___ ENTRIES SHOWN ___

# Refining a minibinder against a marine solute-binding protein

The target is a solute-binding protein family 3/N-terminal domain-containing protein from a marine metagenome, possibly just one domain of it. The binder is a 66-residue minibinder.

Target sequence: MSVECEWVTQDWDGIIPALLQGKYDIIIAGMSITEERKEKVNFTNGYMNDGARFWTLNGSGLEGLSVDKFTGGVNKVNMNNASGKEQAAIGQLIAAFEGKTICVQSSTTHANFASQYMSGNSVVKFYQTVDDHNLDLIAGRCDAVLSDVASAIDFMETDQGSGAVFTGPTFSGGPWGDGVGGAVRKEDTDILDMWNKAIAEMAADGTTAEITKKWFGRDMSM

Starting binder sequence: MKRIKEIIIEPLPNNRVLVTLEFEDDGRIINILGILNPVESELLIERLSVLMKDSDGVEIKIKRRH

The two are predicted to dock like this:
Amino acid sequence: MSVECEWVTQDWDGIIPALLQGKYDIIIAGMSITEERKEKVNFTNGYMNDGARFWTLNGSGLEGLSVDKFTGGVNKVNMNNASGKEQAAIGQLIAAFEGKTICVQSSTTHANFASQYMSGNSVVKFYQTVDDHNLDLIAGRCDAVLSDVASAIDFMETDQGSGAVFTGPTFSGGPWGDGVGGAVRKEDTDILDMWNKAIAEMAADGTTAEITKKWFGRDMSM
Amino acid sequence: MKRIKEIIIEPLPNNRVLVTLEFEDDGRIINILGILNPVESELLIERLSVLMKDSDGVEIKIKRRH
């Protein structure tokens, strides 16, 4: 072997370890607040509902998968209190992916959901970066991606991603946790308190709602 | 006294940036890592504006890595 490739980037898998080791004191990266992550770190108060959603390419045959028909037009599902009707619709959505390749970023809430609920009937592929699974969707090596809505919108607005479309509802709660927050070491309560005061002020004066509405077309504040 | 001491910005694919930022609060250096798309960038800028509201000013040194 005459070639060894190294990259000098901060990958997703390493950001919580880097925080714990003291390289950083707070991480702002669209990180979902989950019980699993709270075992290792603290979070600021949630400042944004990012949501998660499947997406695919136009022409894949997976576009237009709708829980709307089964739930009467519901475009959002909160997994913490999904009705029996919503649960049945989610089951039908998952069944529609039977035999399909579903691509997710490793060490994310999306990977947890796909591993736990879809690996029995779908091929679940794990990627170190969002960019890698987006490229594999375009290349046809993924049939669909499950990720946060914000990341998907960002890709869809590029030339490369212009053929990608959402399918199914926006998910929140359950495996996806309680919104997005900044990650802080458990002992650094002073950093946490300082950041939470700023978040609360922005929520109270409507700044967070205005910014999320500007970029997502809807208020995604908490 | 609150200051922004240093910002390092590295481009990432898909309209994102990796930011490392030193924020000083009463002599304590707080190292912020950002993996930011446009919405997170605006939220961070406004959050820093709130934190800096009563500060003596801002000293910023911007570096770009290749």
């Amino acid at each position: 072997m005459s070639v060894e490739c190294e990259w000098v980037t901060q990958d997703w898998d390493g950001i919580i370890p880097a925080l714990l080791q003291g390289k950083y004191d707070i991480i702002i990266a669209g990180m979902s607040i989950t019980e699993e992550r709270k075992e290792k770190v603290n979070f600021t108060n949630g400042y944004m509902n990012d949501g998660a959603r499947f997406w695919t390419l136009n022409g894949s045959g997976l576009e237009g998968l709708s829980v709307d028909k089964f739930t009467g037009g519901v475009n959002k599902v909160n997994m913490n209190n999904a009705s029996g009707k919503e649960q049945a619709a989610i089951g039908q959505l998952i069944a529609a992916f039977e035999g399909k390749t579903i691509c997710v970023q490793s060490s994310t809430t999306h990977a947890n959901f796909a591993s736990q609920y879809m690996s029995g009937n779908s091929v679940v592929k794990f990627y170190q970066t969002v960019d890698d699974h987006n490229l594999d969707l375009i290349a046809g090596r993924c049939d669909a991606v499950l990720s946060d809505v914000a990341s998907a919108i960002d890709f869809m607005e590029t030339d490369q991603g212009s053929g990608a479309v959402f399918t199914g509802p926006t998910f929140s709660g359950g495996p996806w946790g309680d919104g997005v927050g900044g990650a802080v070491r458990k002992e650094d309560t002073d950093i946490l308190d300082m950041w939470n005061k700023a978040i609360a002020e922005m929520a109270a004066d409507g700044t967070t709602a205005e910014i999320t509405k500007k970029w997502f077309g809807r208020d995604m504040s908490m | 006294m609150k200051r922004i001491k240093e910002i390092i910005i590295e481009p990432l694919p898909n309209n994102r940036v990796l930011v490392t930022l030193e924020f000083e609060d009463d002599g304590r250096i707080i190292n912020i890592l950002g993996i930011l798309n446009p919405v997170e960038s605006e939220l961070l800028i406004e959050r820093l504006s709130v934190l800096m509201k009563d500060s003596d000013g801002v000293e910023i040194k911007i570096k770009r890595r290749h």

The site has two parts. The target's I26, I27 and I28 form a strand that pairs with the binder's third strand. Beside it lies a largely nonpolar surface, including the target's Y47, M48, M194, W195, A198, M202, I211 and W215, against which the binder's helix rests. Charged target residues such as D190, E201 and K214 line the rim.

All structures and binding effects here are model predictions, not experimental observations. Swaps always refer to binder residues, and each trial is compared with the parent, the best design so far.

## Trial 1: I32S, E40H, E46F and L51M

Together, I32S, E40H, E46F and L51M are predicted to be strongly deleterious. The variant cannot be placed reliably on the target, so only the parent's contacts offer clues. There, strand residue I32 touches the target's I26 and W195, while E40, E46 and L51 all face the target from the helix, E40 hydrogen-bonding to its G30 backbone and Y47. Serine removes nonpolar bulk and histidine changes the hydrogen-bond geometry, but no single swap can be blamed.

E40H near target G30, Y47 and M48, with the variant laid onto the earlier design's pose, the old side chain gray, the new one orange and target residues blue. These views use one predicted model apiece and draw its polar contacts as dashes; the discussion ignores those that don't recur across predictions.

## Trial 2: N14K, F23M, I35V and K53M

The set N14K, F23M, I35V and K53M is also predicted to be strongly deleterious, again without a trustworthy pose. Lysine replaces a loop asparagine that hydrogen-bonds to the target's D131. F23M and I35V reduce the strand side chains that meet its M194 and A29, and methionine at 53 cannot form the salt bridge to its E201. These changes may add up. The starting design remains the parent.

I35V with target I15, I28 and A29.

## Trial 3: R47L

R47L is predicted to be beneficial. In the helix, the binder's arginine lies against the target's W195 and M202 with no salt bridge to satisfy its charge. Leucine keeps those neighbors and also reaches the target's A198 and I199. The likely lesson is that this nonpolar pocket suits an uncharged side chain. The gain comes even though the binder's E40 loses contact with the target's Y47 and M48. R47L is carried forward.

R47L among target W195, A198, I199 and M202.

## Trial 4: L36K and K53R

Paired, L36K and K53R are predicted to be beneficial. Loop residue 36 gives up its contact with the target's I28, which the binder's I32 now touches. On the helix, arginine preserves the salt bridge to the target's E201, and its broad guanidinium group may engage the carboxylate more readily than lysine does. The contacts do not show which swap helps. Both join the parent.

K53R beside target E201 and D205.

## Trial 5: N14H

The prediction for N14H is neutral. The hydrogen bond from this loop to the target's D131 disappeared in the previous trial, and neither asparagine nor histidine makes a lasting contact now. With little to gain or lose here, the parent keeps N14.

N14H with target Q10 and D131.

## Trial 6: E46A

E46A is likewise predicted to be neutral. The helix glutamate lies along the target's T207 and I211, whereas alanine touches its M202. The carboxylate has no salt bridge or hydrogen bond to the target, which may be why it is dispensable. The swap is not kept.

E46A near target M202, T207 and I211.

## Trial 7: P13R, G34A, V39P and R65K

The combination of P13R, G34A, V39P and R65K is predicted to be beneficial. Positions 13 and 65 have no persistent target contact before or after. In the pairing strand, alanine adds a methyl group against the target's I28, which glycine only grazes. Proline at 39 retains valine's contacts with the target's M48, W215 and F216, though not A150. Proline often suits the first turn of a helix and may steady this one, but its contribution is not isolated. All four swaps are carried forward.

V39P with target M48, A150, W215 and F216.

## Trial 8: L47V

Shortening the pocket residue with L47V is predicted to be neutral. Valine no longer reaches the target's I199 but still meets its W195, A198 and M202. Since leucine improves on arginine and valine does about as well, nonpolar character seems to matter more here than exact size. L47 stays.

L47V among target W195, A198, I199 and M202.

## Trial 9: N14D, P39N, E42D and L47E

___

Using the data above, print exactly the lines from the line that contains "## Trial 4: L36K and K53R" through the line that contains "## Trial 6: E46A", with both included.

## Trial 4: L36K and K53R

Paired, L36K and K53R are predicted to be beneficial. Loop residue 36 gives up its contact with the target's I28, which the binder's I32 now touches. On the helix, arginine preserves the salt bridge to the target's E201, and its broad guanidinium group may engage the carboxylate more readily than lysine does. The contacts do not show which swap helps. Both join the parent.

K53R beside target E201 and D205.

## Trial 5: N14H

The prediction for N14H is neutral. The hydrogen bond from this loop to the target's D131 disappeared in the previous trial, and neither asparagine nor histidine makes a lasting contact now. With little to gain or lose here, the parent keeps N14.

N14H with target Q10 and D131.

## Trial 6: E46A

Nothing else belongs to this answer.